(PROBLEM REQUIREMENTS): Output every entry below exactly, without its pictures.
BEGIN
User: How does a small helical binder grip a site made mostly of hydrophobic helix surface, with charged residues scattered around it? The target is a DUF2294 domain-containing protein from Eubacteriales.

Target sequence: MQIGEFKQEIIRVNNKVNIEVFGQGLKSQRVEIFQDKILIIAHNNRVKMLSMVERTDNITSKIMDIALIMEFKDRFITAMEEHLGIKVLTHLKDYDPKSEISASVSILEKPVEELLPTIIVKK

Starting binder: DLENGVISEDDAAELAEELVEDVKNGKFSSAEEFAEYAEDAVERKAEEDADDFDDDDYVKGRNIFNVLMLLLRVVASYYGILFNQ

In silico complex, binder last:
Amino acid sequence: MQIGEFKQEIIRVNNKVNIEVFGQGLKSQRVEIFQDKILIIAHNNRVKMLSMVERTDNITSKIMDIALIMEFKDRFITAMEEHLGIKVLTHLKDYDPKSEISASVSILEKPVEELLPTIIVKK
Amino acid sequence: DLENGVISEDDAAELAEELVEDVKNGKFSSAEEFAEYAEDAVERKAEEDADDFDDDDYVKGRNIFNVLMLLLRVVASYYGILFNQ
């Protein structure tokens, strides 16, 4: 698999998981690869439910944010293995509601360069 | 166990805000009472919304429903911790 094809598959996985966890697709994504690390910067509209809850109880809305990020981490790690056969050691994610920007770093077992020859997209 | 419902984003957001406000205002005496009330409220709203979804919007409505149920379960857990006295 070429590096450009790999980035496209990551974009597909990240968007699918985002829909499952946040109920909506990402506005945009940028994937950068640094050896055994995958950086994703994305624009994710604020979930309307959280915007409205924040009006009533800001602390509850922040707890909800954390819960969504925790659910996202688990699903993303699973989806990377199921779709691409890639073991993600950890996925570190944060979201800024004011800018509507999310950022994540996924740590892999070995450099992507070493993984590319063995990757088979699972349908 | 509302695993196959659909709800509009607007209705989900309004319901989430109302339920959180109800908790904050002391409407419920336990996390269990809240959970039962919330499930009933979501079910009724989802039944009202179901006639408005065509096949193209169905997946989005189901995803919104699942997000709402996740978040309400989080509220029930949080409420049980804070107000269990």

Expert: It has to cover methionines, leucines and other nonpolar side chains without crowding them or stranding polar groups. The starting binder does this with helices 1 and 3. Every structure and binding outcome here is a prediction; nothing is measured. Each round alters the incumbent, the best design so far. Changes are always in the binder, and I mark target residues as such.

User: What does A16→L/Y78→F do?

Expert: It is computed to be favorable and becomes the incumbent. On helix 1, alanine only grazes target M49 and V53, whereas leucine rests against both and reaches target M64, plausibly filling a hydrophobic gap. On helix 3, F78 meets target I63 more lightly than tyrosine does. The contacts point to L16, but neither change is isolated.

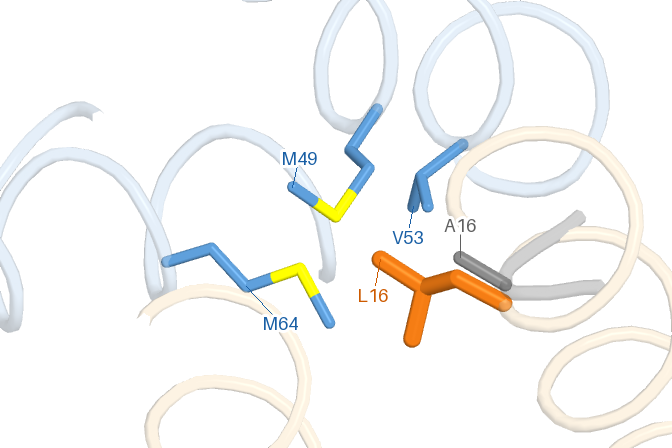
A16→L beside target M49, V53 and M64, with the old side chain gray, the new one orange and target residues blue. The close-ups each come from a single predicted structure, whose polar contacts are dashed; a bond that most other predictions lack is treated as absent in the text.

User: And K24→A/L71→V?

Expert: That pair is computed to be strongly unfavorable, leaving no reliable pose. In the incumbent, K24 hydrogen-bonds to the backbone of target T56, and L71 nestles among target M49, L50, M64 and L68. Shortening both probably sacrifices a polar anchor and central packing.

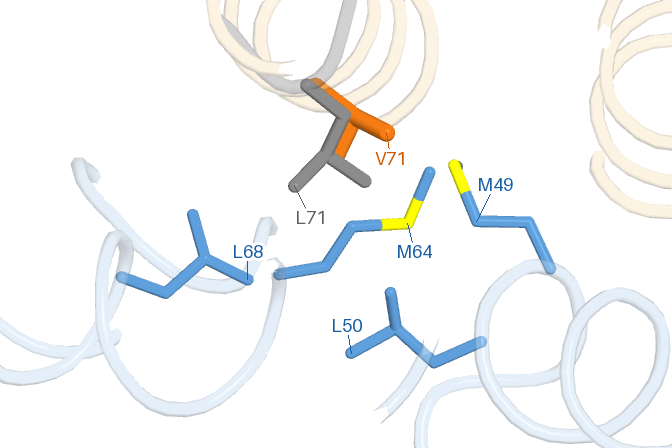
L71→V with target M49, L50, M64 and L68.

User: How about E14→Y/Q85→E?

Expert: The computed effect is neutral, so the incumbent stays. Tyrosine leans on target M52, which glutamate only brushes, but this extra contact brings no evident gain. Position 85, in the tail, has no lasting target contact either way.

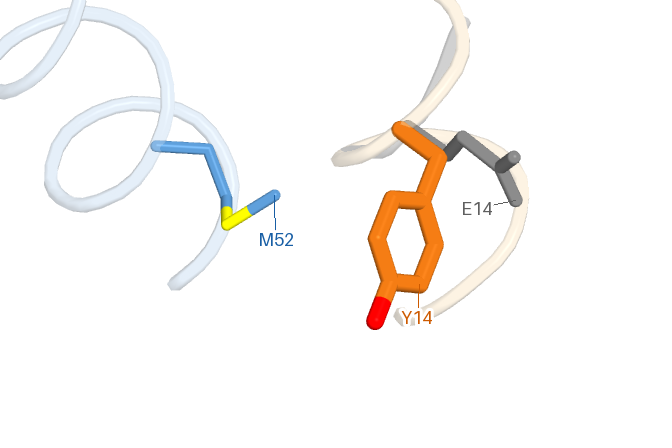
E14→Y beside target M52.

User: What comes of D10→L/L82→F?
END
(SOLUTION FOR THIS TASK):
User: How does a small helical binder grip a site made mostly of hydrophobic helix surface, with charged residues scattered around it? The target is a DUF2294 domain-containing protein from Eubacteriales.

Target sequence: MQIGEFKQEIIRVNNKVNIEVFGQGLKSQRVEIFQDKILIIAHNNRVKMLSMVERTDNITSKIMDIALIMEFKDRFITAMEEHLGIKVLTHLKDYDPKSEISASVSILEKPVEELLPTIIVKK

Starting binder: DLENGVISEDDAAELAEELVEDVKNGKFSSAEEFAEYAEDAVERKAEEDADDFDDDDYVKGRNIFNVLMLLLRVVASYYGILFNQ

In silico complex, binder last:
Amino acid sequence: MQIGEFKQEIIRVNNKVNIEVFGQGLKSQRVEIFQDKILIIAHNNRVKMLSMVERTDNITSKIMDIALIMEFKDRFITAMEEHLGIKVLTHLKDYDPKSEISASVSILEKPVEELLPTIIVKK
Amino acid sequence: DLENGVISEDDAAELAEELVEDVKNGKFSSAEEFAEYAEDAVERKAEEDADDFDDDDYVKGRNIFNVLMLLLRVVASYYGILFNQ
């Protein structure tokens, strides 16, 4: 698999998981690869439910944010293995509601360069 | 166990805000009472919304429903911790 094809598959996985966890697709994504690390910067509209809850109880809305990020981490790690056969050691994610920007770093077992020859997209 | 419902984003957001406000205002005496009330409220709203979804919007409505149920379960857990006295 070429590096450009790999980035496209990551974009597909990240968007699918985002829909499952946040109920909506990402506005945009940028994937950068640094050896055994995958950086994703994305624009994710604020979930309307959280915007409205924040009006009533800001602390509850922040707890909800954390819960969504925790659910996202688990699903993303699973989806990377199921779709691409890639073991993600950890996925570190944060979201800024004011800018509507999310950022994540996924740590892999070995450099992507070493993984590319063995990757088979699972349908 | 509302695993196959659909709800509009607007209705989900309004319901989430109302339920959180109800908790904050002391409407419920336990996390269990809240959970039962919330499930009933979501079910009724989802039944009202179901006639408005065509096949193209169905997946989005189901995803919104699942997000709402996740978040309400989080509220029930949080409420049980804070107000269990």

Expert: It has to cover methionines, leucines and other nonpolar side chains without crowding them or stranding polar groups. The starting binder does this with helices 1 and 3. Every structure and binding outcome here is a prediction; nothing is measured. Each round alters the incumbent, the best design so far. Changes are always in the binder, and I mark target residues as such.

User: What does A16→L/Y78→F do?

Expert: It is computed to be favorable and becomes the incumbent. On helix 1, alanine only grazes target M49 and V53, whereas leucine rests against both and reaches target M64, plausibly filling a hydrophobic gap. On helix 3, F78 meets target I63 more lightly than tyrosine does. The contacts point to L16, but neither change is isolated.

A16→L beside target M49, V53 and M64, with the old side chain gray, the new one orange and target residues blue. The close-ups each come from a single predicted structure, whose polar contacts are dashed; a bond that most other predictions lack is treated as absent in the text.

User: And K24→A/L71→V?

Expert: That pair is computed to be strongly unfavorable, leaving no reliable pose. In the incumbent, K24 hydrogen-bonds to the backbone of target T56, and L71 nestles among target M49, L50, M64 and L68. Shortening both probably sacrifices a polar anchor and central packing.

L71→V with target M49, L50, M64 and L68.

User: How about E14→Y/Q85→E?

Expert: The computed effect is neutral, so the incumbent stays. Tyrosine leans on target M52, which glutamate only brushes, but this extra contact brings no evident gain. Position 85, in the tail, has no lasting target contact either way.

E14→Y beside target M52.

User: What comes of D10→L/L82→F?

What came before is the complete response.